**The problem:**
Go line by line through the entries and show those that hold the string "reliably".

**Stored data:**
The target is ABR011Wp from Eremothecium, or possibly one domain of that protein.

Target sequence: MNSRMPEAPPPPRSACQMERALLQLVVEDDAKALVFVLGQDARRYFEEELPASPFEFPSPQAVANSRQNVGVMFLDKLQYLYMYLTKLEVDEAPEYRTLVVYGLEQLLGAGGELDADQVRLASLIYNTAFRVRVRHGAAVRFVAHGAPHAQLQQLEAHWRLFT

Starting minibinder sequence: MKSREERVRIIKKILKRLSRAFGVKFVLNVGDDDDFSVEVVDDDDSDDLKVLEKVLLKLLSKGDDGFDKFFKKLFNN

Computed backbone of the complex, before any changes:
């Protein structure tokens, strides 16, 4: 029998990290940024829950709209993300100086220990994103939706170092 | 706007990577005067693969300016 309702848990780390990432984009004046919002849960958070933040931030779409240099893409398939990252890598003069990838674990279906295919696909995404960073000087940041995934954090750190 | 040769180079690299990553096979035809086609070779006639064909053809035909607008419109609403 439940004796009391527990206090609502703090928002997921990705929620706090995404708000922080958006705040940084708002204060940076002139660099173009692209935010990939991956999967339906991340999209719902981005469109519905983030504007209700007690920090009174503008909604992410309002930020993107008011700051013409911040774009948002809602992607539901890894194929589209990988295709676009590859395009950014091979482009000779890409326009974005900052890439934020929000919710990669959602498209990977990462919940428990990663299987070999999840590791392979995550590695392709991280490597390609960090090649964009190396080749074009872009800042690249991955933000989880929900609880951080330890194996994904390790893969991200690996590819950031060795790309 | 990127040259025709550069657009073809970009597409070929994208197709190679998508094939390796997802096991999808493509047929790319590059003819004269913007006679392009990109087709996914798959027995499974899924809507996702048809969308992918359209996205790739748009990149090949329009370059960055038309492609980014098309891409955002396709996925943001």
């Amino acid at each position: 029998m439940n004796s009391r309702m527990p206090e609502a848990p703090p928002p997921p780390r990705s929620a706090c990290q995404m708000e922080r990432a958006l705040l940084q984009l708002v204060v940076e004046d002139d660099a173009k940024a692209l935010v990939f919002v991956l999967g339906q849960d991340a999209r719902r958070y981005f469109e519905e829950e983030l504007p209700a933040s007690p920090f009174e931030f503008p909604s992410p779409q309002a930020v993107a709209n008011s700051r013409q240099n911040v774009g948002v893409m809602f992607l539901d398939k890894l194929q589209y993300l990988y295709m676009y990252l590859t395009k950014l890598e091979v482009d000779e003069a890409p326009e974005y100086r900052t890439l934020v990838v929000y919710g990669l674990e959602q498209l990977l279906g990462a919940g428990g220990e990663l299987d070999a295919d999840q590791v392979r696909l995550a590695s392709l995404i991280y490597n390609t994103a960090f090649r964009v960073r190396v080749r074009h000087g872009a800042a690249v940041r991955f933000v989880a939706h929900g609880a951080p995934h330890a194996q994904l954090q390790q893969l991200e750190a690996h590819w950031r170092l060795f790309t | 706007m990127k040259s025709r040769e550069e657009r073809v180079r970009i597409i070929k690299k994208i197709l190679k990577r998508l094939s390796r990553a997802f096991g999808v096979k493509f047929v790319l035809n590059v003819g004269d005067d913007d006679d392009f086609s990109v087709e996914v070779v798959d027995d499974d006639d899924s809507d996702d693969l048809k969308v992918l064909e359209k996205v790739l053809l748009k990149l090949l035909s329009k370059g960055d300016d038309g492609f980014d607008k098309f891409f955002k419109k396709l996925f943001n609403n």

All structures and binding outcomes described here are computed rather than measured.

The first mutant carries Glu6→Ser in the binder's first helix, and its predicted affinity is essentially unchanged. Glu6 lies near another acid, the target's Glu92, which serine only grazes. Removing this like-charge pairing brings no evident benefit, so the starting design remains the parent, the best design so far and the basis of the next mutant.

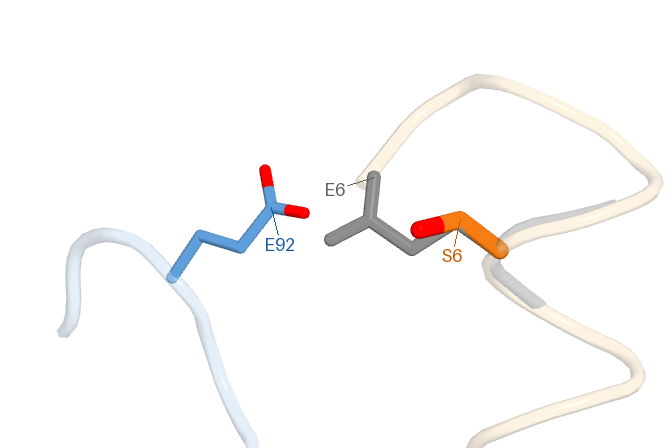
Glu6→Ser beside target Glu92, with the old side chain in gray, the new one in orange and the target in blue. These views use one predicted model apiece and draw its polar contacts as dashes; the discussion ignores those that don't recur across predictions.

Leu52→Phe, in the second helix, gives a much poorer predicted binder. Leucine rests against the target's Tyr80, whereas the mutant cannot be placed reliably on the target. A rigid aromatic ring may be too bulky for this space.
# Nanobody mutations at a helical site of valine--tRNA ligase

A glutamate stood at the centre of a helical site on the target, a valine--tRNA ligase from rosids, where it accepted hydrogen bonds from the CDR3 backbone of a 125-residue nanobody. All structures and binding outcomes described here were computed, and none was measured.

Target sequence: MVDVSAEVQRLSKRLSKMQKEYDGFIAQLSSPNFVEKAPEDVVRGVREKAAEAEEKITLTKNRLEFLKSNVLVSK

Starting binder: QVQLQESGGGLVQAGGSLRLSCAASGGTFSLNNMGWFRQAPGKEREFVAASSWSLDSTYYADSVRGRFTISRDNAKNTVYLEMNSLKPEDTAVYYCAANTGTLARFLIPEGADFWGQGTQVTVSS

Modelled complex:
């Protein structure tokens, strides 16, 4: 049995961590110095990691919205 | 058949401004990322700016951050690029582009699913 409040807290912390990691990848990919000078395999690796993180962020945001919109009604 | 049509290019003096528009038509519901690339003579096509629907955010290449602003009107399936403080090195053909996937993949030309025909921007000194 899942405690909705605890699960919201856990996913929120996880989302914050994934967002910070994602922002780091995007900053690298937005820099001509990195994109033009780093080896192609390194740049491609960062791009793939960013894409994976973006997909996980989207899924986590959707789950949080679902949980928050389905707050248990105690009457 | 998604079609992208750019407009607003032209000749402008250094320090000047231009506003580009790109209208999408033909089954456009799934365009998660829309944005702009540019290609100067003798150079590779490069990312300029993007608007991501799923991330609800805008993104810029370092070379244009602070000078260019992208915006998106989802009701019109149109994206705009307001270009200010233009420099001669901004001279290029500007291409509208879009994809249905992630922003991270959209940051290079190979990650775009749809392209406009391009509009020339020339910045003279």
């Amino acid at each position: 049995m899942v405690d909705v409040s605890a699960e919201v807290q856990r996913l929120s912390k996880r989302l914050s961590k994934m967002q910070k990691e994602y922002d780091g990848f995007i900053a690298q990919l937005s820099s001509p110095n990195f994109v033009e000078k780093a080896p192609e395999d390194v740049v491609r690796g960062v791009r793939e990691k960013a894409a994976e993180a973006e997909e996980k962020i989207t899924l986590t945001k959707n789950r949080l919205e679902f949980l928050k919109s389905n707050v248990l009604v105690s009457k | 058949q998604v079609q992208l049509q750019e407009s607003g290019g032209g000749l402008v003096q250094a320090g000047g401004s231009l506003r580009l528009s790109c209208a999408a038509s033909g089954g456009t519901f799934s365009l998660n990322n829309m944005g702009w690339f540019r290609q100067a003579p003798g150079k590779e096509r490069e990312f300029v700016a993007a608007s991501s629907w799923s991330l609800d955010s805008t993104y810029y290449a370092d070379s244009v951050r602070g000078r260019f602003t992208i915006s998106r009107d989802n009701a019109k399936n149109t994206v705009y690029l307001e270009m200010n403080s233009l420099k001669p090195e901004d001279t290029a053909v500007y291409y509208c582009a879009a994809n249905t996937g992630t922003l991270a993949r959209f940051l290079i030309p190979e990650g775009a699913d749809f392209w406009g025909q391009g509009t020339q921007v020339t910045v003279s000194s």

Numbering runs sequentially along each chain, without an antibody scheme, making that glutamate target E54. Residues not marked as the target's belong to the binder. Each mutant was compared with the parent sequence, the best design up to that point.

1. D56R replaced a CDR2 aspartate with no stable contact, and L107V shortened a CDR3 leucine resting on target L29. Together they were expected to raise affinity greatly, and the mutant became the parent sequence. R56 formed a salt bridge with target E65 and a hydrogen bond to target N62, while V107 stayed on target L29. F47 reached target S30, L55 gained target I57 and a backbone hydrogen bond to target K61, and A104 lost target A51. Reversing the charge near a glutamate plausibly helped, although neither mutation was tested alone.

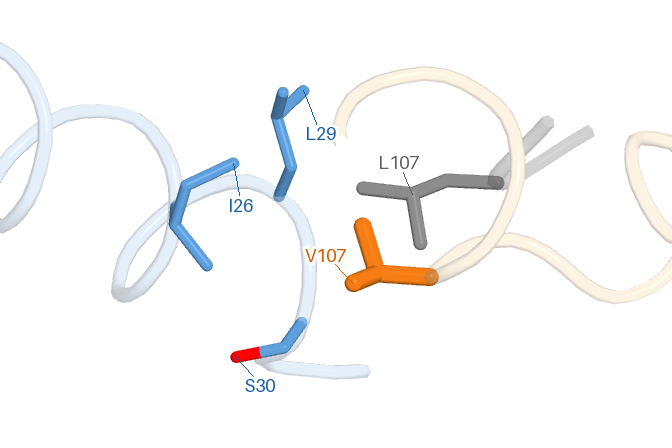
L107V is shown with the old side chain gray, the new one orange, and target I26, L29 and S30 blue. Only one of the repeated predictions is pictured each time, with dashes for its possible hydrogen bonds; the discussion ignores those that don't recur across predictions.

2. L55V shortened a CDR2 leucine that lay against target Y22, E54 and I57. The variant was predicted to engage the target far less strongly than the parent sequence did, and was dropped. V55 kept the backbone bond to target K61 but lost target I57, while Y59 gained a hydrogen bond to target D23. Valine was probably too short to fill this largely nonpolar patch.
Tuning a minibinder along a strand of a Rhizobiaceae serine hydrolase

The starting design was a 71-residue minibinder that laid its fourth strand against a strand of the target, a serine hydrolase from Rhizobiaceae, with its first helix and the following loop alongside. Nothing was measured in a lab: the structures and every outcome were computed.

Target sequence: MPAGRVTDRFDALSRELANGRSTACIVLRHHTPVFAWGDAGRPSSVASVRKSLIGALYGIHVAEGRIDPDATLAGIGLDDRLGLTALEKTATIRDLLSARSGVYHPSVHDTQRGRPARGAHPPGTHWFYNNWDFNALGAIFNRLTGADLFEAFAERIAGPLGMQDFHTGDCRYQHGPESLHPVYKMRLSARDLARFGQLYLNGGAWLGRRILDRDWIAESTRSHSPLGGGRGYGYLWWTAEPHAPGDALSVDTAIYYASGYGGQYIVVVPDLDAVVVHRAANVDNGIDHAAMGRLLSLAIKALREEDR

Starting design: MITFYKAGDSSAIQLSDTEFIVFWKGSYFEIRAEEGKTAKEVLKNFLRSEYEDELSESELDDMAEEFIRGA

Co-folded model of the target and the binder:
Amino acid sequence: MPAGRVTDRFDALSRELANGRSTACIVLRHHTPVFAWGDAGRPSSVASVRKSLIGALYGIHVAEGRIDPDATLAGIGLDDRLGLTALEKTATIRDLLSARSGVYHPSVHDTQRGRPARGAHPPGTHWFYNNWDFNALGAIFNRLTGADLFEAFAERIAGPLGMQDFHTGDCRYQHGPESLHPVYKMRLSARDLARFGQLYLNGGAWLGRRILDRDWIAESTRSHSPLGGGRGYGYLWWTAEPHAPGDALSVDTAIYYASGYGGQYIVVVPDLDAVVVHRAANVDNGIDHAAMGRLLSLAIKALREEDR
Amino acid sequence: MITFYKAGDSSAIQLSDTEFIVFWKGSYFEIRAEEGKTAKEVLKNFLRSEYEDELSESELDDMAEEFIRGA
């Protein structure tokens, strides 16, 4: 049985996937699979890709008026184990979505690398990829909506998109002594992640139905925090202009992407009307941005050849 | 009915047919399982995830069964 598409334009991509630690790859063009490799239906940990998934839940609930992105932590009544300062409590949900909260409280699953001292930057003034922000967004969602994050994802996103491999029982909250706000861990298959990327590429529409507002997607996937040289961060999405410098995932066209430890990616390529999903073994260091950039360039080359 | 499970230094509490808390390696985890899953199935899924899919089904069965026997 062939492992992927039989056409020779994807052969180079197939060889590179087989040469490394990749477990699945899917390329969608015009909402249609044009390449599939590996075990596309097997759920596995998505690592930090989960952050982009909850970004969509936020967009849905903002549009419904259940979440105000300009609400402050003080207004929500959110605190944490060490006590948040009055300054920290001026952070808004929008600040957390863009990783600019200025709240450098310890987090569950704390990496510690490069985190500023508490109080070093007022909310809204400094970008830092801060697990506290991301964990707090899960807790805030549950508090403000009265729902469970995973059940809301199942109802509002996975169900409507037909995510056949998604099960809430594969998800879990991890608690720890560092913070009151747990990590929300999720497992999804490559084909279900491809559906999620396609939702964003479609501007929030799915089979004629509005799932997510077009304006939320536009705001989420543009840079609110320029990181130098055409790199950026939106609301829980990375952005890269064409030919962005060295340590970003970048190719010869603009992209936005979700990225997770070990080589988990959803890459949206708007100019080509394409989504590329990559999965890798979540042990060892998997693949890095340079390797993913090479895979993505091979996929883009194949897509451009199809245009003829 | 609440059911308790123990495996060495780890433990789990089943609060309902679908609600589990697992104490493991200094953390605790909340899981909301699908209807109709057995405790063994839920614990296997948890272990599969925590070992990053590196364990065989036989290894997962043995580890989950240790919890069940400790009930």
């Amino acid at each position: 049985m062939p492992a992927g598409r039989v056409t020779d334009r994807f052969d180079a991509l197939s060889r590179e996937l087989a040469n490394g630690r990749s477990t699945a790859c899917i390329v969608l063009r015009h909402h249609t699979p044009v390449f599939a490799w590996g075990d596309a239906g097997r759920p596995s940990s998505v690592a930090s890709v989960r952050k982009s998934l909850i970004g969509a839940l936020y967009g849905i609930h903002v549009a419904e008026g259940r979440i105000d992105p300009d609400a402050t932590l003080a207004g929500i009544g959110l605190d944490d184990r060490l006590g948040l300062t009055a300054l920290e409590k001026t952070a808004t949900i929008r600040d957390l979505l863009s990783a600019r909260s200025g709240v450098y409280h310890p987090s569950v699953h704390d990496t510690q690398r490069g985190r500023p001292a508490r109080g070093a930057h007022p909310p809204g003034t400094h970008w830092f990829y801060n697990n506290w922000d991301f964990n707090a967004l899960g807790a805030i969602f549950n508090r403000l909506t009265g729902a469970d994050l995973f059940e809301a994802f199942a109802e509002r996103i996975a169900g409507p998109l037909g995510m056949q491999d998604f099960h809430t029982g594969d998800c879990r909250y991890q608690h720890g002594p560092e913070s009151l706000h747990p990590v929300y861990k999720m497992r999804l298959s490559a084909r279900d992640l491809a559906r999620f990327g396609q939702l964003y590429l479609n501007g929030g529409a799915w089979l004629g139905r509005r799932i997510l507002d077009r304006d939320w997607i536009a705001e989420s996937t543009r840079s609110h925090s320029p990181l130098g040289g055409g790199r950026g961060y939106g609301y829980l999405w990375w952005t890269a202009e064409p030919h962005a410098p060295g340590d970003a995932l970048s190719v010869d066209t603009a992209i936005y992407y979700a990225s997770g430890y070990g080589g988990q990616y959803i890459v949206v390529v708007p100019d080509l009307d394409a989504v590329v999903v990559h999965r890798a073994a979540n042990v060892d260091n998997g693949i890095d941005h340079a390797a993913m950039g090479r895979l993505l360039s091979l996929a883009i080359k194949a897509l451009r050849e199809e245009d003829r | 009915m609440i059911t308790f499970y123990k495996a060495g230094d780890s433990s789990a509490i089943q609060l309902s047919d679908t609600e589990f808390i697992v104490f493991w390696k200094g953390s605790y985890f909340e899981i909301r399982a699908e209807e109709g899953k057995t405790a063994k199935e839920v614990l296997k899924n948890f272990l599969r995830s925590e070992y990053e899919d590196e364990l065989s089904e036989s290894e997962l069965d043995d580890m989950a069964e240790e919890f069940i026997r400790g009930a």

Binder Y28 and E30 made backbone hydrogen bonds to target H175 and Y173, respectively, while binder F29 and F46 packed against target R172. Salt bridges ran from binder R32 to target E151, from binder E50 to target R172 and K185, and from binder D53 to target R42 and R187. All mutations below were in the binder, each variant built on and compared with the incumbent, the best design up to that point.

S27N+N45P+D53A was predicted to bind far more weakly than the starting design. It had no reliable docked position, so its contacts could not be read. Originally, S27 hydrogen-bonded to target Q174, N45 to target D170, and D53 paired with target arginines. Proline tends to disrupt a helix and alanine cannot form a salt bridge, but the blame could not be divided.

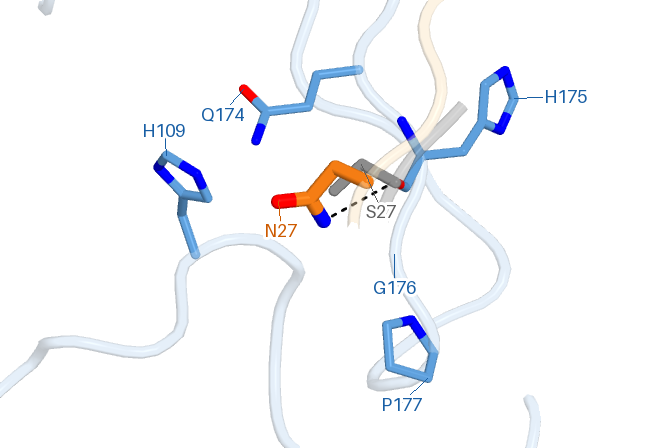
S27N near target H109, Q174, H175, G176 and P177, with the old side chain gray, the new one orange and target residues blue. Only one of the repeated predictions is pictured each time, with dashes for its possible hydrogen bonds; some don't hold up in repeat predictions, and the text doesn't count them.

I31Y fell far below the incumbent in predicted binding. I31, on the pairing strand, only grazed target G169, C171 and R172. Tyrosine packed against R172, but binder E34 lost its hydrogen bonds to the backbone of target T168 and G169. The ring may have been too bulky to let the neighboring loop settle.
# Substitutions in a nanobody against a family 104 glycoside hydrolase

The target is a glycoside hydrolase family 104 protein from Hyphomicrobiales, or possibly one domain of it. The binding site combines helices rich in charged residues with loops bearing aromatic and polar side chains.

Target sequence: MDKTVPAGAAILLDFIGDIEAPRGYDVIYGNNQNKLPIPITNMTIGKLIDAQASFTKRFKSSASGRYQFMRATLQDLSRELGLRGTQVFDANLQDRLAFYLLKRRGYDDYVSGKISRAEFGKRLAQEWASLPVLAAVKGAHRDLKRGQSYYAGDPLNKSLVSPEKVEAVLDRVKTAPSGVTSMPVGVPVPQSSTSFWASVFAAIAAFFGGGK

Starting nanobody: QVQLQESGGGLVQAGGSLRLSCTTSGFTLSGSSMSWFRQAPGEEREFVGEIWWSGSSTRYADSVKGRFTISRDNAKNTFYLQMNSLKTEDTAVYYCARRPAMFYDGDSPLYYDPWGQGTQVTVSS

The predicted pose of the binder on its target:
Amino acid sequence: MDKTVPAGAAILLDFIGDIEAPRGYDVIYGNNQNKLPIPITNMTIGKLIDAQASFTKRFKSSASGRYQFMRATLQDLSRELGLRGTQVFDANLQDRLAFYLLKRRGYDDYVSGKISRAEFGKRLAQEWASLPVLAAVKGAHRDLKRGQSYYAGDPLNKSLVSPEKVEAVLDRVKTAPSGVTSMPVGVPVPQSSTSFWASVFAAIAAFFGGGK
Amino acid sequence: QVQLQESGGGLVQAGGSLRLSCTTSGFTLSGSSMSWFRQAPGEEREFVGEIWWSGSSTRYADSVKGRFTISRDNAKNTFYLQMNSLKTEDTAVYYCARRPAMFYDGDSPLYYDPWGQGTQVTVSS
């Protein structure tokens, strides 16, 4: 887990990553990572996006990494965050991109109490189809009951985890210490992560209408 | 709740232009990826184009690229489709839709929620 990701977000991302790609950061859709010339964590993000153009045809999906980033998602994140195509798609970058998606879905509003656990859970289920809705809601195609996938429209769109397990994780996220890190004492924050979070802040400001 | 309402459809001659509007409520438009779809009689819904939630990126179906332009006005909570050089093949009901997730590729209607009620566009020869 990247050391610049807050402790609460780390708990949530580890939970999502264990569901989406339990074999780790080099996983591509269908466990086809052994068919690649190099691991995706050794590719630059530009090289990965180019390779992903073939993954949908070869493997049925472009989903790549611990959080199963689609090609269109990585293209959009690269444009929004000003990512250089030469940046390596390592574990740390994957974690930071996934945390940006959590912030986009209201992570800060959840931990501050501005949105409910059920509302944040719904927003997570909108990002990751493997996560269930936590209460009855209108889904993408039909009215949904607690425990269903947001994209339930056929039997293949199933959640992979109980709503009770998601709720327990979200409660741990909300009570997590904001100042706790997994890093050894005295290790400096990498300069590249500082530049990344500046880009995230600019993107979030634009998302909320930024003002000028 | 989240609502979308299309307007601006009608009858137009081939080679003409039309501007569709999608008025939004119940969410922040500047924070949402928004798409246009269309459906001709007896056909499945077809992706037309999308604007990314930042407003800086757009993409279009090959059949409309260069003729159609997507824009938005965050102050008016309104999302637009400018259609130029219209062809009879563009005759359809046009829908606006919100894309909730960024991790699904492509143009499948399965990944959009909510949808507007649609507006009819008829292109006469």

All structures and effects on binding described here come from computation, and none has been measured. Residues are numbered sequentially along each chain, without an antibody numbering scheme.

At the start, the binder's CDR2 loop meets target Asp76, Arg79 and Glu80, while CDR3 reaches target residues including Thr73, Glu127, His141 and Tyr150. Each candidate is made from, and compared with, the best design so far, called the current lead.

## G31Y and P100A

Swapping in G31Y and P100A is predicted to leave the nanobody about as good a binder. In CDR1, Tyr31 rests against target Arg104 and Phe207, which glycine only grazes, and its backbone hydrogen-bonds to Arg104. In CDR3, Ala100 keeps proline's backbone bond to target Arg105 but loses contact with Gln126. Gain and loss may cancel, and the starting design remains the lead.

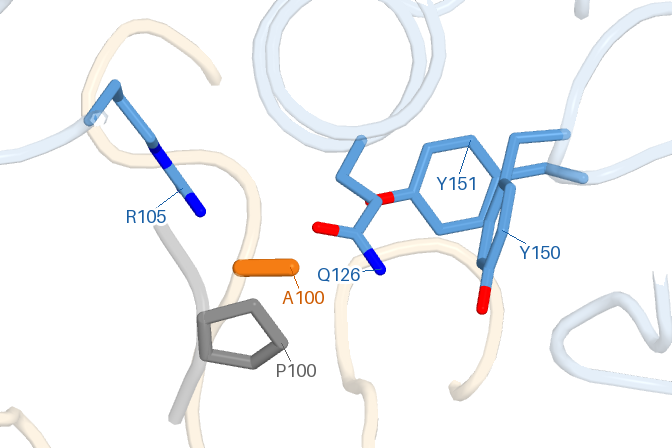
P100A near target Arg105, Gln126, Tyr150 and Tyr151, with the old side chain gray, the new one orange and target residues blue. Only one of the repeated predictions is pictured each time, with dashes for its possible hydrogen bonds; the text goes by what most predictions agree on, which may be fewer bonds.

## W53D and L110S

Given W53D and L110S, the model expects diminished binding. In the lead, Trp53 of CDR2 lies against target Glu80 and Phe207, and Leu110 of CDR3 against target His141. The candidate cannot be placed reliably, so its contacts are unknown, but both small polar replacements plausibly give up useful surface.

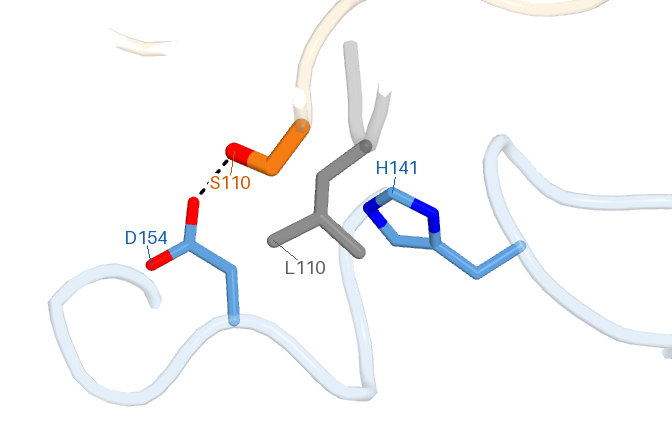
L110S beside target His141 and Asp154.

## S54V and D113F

**Answer section:**
Leu52→Phe, in the second helix, gives a much poorer predicted binder. Leucine rests against the target's Tyr80, whereas the mutant cannot be placed reliably on the target. A rigid aromatic ring may be too bulky for this space.
Given W53D and L110S, the model expects diminished binding. In the lead, Trp53 of CDR2 lies against target Glu80 and Phe207, and Leu110 of CDR3 against target His141. The candidate cannot be placed reliably, so its contacts are unknown, but both small polar replacements plausibly give up useful surface.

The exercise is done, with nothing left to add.